Le sensazioni sono pertanto la fonte di ogni conoscenza e possono darsi all’uomo solo grazie all’anima, che è anche all’origine delle emozioni e dei sentimenti. Ma essa è fatta di materia ed è tutt’uno col corpo, in una sorta di sinergia per cui le sue funzioni vivificano il corpo e nello stesso tempo ne sono dipendenti, infatti: 

 

(65) […] Non è possibile, infatti, concepire l’anima come senziente se non in questo complesso di anima e di corpo, né pensare che essa possa avere i medesimi moti sensitivi quando il corpo che la contiene e la circonda non è più tale da consentirle quei suoi movimenti […] [31]

 

Quindi non è l’anima che vivifica il corpo, ma è il corpo che vivendo rende possibile il funzionamento dell’anima. Per Epicuro non solo l’anima non è immortale (come pensava Platone), ma non è neppure principio e fonte di vita per il corpo. D’altra parte, nulla di incorporeo esiste, se non il vuoto:

 

(67) Bisogna ancora considerare che ciò che diciamo incorporeo, secondo l’accezione più generale del termine, si riferisce a ciò che può esser pensato come esistente per se stesso; ma in realtà niente di incorporeo può essere pensato come sussistente eccetto il vuoto. [32]

 

Da qui il giudizio inappellabile sui seguaci di Platone:

 

[…] Perciò quelli che affermano che l’anima è incorporea vaneggiano; se lo fosse non potrebbe né agire né patire (68) mentre è evidente che l’anima possiede entrambe queste qualità contingenti. [33]

 

Come l’anima non esiste senza un corpo di riferimento, così le qualità essenziali di un corpo (forma, colore, dimensione, peso, ecc.) sono pensabili soltanto come inerenti ad esso [34], pur esistendo anche altre qualità puramente contingenti e definite per convenzione.
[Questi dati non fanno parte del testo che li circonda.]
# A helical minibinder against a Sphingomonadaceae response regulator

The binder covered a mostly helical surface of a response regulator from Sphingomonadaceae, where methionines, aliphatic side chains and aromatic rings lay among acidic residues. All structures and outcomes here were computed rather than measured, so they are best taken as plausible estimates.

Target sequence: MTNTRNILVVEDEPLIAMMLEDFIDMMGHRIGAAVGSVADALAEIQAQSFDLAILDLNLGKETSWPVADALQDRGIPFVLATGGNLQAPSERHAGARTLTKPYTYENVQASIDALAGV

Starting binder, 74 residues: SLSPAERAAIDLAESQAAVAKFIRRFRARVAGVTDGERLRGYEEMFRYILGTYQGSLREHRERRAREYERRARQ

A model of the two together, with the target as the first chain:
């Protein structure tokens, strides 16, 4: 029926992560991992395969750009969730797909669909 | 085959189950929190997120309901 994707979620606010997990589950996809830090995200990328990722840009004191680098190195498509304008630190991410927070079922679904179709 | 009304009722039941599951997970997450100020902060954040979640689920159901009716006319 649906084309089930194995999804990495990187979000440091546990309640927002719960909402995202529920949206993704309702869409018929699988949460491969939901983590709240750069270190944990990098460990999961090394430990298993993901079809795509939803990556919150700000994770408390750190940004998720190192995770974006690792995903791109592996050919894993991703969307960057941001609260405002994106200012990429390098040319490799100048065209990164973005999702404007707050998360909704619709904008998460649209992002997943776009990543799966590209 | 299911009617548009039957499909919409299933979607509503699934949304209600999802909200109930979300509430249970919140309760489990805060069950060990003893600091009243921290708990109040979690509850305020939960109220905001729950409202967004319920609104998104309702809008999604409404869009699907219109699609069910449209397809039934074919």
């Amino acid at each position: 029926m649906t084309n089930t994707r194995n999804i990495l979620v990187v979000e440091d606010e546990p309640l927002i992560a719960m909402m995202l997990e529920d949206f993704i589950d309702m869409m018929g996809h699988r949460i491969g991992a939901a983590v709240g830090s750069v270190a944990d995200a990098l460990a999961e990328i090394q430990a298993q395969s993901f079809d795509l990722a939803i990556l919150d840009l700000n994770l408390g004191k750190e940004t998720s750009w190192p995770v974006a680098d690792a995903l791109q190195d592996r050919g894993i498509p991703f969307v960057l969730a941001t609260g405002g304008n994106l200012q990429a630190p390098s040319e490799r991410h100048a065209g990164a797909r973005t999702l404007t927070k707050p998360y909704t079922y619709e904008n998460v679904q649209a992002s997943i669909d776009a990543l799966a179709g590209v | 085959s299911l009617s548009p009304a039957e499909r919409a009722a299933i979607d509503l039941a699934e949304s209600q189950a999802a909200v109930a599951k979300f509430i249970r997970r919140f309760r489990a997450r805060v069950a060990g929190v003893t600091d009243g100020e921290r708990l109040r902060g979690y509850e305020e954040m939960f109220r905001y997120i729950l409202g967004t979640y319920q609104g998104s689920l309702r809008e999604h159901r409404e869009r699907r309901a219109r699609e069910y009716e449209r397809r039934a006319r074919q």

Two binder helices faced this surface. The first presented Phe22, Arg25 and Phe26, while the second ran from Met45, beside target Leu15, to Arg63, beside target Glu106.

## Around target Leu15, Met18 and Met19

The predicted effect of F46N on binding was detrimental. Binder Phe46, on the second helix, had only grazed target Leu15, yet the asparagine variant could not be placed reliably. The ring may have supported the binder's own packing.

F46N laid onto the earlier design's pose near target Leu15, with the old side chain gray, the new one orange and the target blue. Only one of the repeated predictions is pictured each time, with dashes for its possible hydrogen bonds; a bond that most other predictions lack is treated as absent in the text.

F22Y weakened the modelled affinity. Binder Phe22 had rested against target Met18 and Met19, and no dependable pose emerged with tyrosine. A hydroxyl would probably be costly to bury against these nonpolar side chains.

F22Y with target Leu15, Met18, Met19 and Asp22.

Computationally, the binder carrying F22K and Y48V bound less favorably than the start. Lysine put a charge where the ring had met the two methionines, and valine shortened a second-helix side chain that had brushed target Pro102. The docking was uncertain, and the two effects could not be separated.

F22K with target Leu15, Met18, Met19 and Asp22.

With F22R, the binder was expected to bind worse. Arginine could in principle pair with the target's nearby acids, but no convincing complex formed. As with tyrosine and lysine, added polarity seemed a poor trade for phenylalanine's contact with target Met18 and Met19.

Come pure è convenzionale la nozione di “tempo” in quanto mezzo “di misura”:

 

(72) si deve anche ritenere per certo che non possiamo porre il problema del tempo allo stesso modo di tutte le altre proprietà che si osservano nell’oggetto riferendoci alle anticipazioni [35] che troviamo in noi stessi, ma bisogna considerarlo in base a quella evidenza immediata per la quale noi diciamo “molto tempo” o “poco tempo”, […] [36]

 

    I mondi hanno origine nell’infinito e sono di forma diversa, così come diverse, ma non infinite, sono le forme delle cose che li costituiscono. Ma ogni mondo possiede una forma determinata, come determinata è la “natura” che genera gli esseri viventi e che si evolve “apprendendo” dalle circostanze. Così è accaduto che una sua parte, la ragione dell’uomo, abbia in seguito appreso e sviluppato le conoscenze primarie. Infatti:

 

(75) Bisogna anche supporre che la natura apprese molte e diverse cose e molti impulsi, costretta a ciò dalle circostanze; la ragione degli uomini, in seguito, ha perfezionato ed ha aggiunto nuove scoperte a quanto era stato indicato dalla natura più rapidamente in alcuni casi, più lentamente in altri, e in determinati periodi di tempo secondo un processo più rapido, in altri più lento. [37]

 

Questa integrazione dell’uomo nella natura da cui deriva è estremamente importante, perché determina una definizione della genesi del linguaggio a partire dalla natura stessa:

 

Per cui anche i nomi delle cose non furono originariamente stabiliti per convenzione, ma a crearli fu la natura stessa degli uomini che a seconda delle diversità delle stirpi, provando particolari emozioni e ricevendo particolari percezioni, emetteva anche l’aria in maniera propria improntata dal singolo stato d’animo e dalla particolare percezione secondo le differenze esistenti tra i luoghi in cui si trovavano a vivere. (76) Più tardi poi, di comune accordo nell’ambito di ciascun popolo furono stabilite particolari espressioni per potersi capire reciprocamente con maggiore chiarezza e concisione. [38]

 

Mentre Democrito privilegiava l’aspetto “convenzionale” del linguaggio Epicuro ne accentua invece l’origine “naturale”, integrando, sia il linguaggio sia l’animale che lo ha creato e lo utilizza, con la natura stessa.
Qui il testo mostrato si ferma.